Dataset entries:
━━━━━━
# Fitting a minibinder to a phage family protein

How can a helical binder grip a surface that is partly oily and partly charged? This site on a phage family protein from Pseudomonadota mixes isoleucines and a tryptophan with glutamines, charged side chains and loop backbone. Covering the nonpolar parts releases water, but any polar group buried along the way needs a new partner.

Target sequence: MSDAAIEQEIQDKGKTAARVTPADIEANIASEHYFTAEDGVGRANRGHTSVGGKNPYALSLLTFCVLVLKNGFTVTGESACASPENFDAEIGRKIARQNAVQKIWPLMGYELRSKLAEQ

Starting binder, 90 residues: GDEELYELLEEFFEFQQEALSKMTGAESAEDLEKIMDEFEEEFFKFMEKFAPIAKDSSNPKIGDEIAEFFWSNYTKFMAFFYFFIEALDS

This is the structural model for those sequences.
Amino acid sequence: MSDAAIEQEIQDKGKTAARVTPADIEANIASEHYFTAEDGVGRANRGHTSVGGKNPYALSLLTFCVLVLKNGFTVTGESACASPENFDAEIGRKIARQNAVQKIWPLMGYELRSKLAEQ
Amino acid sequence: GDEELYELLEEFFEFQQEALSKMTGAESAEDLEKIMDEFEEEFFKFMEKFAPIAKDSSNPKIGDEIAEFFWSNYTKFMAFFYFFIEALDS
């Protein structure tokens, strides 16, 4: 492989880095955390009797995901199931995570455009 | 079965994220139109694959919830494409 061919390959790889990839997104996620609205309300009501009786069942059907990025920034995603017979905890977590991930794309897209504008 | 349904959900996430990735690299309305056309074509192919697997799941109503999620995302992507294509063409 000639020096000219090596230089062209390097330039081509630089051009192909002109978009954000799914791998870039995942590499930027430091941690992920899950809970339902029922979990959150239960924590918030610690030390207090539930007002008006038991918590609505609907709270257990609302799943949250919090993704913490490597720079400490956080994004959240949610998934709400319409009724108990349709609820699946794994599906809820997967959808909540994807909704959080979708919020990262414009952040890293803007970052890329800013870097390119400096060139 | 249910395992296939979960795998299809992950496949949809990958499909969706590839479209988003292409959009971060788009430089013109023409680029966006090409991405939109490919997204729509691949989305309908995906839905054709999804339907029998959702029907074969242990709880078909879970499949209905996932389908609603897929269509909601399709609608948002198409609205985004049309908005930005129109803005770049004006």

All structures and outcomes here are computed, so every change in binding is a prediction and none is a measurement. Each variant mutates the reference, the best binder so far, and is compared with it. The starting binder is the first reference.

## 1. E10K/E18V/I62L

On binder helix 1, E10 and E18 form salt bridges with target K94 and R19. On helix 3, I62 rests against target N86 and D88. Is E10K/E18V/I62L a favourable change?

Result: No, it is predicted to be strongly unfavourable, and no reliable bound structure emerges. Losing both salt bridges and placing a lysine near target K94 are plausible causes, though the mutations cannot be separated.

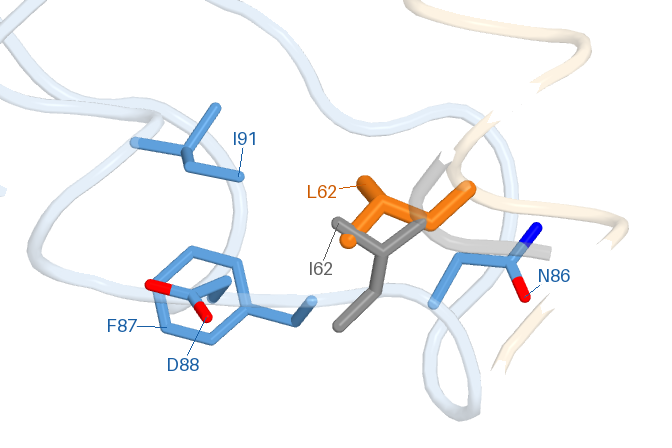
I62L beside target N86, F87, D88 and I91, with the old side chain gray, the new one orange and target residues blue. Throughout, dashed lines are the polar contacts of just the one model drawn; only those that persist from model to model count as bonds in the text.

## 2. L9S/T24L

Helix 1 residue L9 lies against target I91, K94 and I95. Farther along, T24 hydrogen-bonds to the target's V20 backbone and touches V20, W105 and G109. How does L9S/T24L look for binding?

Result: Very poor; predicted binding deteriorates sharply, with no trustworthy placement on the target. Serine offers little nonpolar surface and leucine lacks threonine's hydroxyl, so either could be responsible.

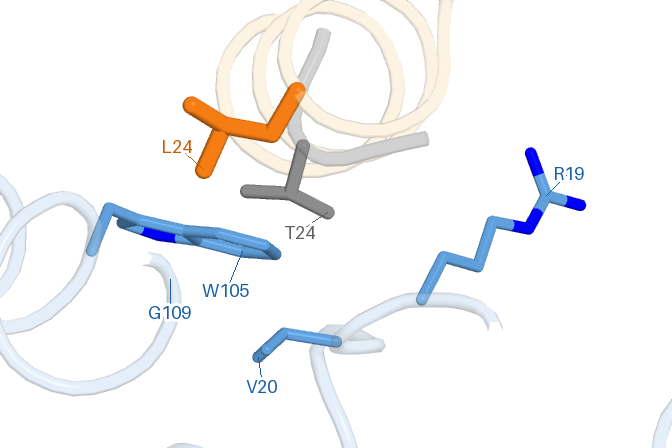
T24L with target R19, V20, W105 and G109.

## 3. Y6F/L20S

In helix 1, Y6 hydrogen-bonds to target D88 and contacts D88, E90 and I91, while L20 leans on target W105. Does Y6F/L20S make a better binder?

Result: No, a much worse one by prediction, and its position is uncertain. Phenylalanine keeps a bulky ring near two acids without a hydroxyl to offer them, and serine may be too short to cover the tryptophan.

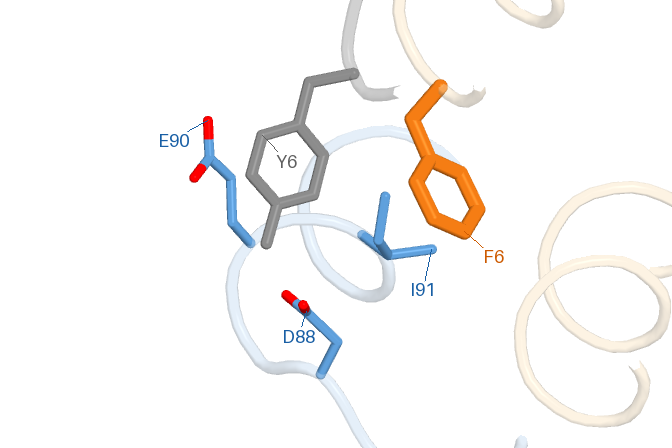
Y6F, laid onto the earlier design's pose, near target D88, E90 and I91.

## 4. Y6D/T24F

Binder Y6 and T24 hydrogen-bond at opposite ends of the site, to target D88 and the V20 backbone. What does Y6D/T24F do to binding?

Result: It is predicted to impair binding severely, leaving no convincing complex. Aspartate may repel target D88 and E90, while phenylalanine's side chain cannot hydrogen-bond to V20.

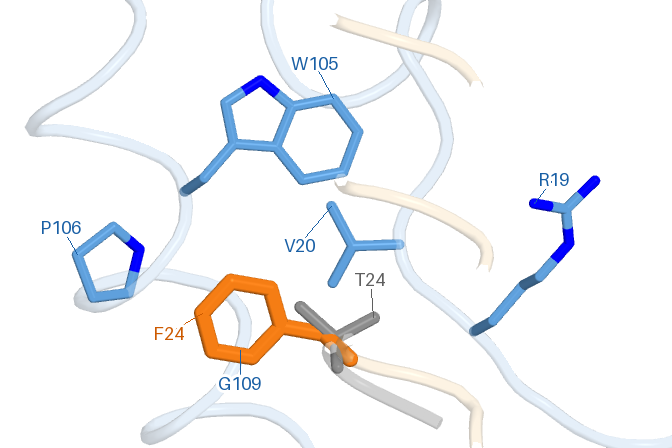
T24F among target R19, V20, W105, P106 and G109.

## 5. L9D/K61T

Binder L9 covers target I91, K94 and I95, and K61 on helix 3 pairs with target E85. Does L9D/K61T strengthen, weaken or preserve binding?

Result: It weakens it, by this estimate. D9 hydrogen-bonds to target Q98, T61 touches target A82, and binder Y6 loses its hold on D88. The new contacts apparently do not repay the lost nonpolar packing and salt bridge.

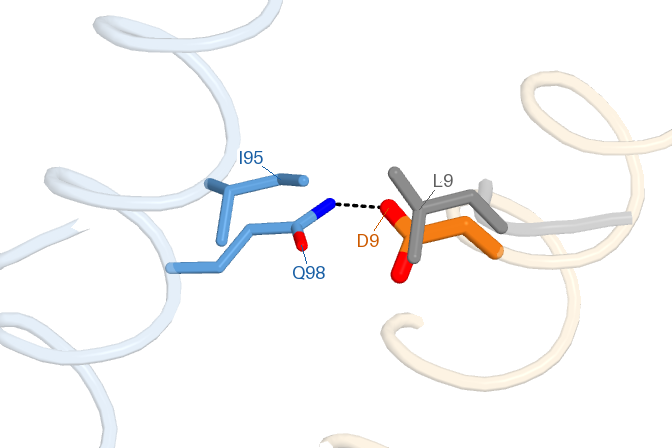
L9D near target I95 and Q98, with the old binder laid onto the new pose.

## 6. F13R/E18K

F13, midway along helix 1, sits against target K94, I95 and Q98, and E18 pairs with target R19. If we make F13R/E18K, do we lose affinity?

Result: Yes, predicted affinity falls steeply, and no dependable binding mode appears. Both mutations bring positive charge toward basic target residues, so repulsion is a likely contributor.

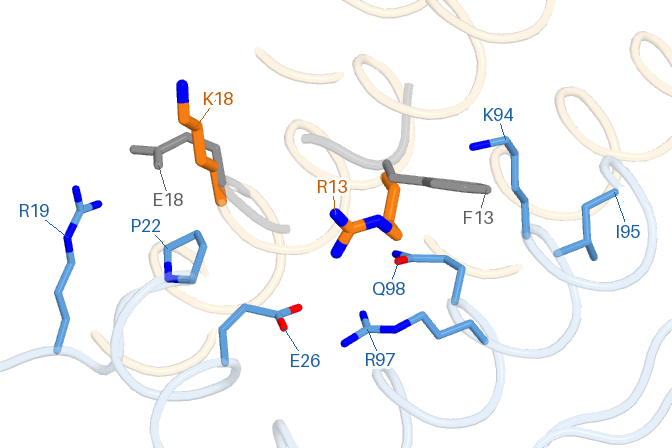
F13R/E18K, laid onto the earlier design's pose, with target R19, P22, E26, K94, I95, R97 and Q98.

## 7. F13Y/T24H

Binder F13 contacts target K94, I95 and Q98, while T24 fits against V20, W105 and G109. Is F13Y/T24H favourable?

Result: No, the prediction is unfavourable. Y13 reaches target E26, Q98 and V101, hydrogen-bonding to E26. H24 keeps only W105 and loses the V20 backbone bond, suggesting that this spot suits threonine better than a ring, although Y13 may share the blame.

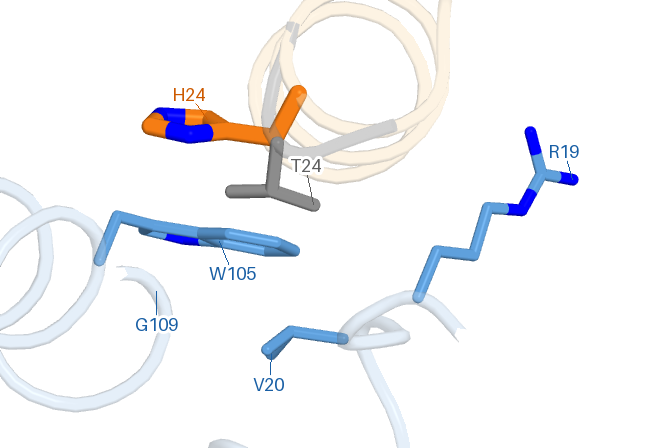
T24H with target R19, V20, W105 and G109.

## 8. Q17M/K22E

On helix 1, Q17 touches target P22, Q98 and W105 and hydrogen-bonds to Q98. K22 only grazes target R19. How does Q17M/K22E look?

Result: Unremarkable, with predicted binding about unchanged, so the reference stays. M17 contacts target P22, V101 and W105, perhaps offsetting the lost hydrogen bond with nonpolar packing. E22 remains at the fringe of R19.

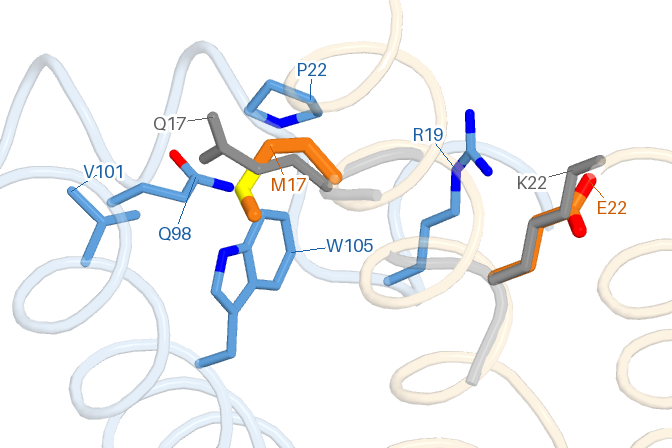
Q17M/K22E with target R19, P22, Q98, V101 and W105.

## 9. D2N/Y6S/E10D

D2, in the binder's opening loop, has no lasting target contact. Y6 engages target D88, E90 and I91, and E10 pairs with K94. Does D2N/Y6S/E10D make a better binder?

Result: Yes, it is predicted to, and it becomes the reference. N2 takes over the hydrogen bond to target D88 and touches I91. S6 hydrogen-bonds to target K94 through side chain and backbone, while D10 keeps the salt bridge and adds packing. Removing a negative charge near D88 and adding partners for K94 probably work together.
━━━━━━
The entries above hold a line with "F13, midway along" and a later line with "Result: Yes, predicted". Write out exactly those lines and all lines between, nothing more.

F13, midway along helix 1, sits against target K94, I95 and Q98, and E18 pairs with target R19. If we make F13R/E18K, do we lose affinity?

Result: Yes, predicted affinity falls steeply, and no dependable binding mode appears. Both mutations bring positive charge toward basic target residues, so repulsion is a likely contributor.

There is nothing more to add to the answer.